===== Exercise inputs =====
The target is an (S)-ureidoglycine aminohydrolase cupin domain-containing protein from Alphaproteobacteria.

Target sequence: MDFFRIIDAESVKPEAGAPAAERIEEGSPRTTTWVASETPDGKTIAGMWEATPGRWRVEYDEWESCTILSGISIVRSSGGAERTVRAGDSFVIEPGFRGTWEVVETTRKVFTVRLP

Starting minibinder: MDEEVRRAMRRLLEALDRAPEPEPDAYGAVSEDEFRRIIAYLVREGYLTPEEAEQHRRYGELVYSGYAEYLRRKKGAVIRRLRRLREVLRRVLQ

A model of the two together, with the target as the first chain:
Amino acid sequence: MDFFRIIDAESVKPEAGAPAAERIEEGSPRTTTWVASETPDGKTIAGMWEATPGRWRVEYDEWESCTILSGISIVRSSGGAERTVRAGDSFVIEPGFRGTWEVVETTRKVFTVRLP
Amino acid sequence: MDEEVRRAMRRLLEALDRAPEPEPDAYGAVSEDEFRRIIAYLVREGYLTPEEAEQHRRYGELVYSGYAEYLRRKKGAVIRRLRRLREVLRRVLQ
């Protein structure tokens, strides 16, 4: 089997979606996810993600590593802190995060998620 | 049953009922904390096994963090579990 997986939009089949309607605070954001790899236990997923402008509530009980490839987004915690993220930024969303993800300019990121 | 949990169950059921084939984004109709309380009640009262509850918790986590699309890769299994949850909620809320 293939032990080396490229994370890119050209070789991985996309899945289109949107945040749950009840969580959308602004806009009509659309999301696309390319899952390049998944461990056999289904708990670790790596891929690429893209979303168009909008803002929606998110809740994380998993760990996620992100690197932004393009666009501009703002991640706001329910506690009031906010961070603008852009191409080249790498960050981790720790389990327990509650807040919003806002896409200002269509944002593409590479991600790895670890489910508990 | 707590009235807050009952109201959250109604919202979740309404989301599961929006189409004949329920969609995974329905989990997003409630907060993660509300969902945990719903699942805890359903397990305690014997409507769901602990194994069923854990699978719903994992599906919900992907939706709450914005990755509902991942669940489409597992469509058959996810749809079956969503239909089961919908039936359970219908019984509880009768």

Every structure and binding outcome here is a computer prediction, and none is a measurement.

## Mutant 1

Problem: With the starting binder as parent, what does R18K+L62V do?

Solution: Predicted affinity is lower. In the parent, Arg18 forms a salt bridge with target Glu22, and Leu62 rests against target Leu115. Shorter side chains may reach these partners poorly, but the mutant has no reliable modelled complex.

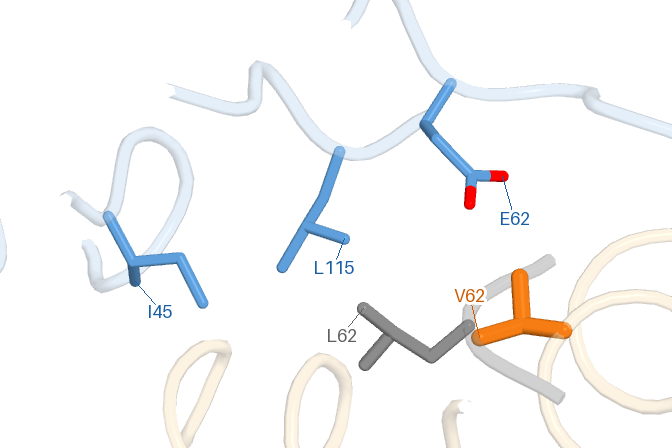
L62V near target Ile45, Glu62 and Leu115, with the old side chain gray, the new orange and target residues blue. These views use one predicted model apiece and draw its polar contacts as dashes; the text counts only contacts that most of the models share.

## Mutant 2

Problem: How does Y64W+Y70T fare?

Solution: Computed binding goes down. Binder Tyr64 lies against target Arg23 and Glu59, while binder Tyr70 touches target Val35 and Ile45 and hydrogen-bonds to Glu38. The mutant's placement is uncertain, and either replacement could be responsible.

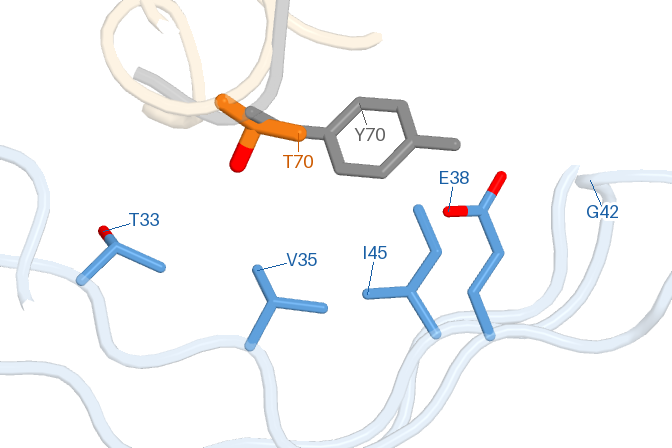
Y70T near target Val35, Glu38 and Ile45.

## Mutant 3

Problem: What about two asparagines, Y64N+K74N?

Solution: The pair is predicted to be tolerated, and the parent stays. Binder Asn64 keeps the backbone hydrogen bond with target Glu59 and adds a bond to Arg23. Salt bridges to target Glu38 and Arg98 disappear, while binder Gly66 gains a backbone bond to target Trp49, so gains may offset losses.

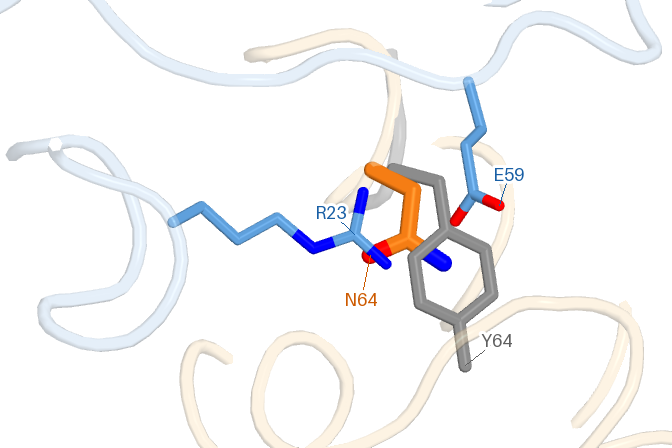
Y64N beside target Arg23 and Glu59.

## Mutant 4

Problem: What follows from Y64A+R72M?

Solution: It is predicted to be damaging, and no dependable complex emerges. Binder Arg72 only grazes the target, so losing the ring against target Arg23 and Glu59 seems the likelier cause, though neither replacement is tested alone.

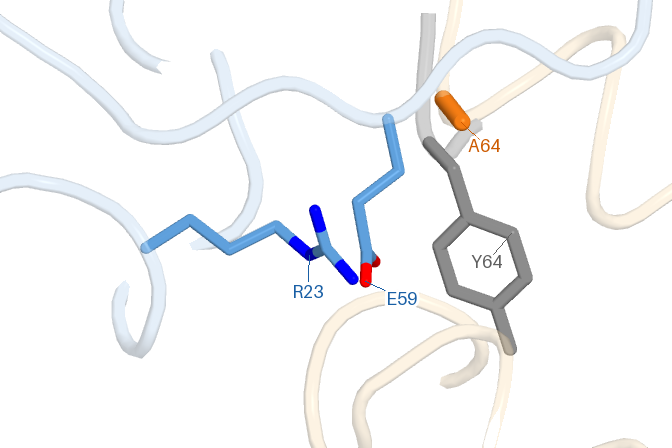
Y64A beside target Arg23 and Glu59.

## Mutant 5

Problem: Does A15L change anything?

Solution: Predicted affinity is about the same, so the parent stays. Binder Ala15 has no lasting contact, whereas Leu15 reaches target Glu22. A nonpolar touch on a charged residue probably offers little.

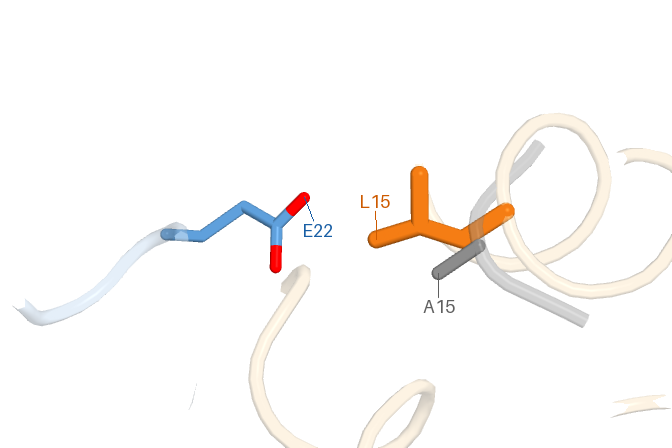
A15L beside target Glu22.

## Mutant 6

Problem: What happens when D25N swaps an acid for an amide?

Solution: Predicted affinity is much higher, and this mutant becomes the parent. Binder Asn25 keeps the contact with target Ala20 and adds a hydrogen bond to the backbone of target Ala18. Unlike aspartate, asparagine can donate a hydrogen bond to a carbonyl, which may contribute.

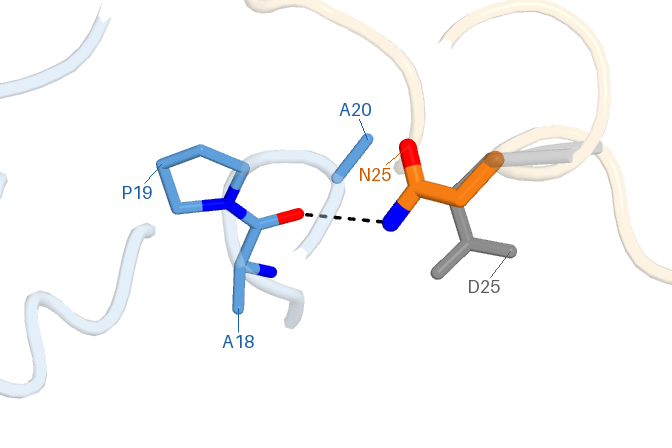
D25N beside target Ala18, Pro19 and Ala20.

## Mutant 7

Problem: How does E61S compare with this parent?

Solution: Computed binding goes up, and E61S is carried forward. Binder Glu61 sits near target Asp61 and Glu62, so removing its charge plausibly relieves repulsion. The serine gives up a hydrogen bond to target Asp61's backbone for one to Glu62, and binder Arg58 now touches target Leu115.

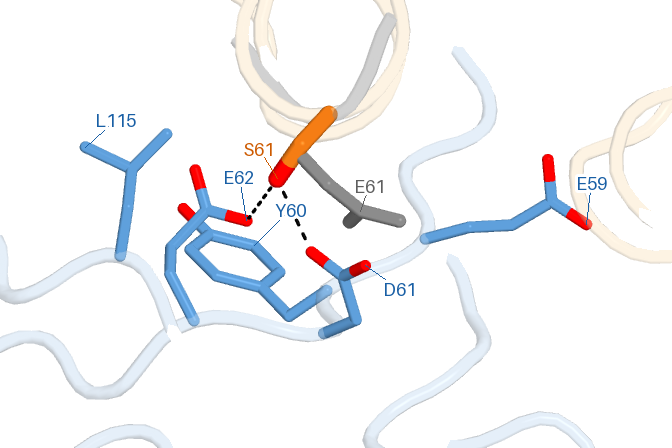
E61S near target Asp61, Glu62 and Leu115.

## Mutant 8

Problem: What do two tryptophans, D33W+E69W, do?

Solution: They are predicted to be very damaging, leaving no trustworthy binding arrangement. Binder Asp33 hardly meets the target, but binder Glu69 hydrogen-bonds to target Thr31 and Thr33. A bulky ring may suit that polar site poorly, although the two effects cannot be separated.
=====
Check each line of the data above for the word "affinity" and copy the ones where it is found.

Solution below
Solution: Predicted affinity is lower. In the parent, Arg18 forms a salt bridge with target Glu22, and Leu62 rests against target Leu115. Shorter side chains may reach these partners poorly, but the mutant has no reliable modelled complex.
Solution: Predicted affinity is about the same, so the parent stays. Binder Ala15 has no lasting contact, whereas Leu15 reaches target Glu22. A nonpolar touch on a charged residue probably offers little.
Solution: Predicted affinity is much higher, and this mutant becomes the parent. Binder Asn25 keeps the contact with target Ala20 and adds a hydrogen bond to the backbone of target Ala18. Unlike aspartate, asparagine can donate a hydrogen bond to a carbonyl, which may contribute.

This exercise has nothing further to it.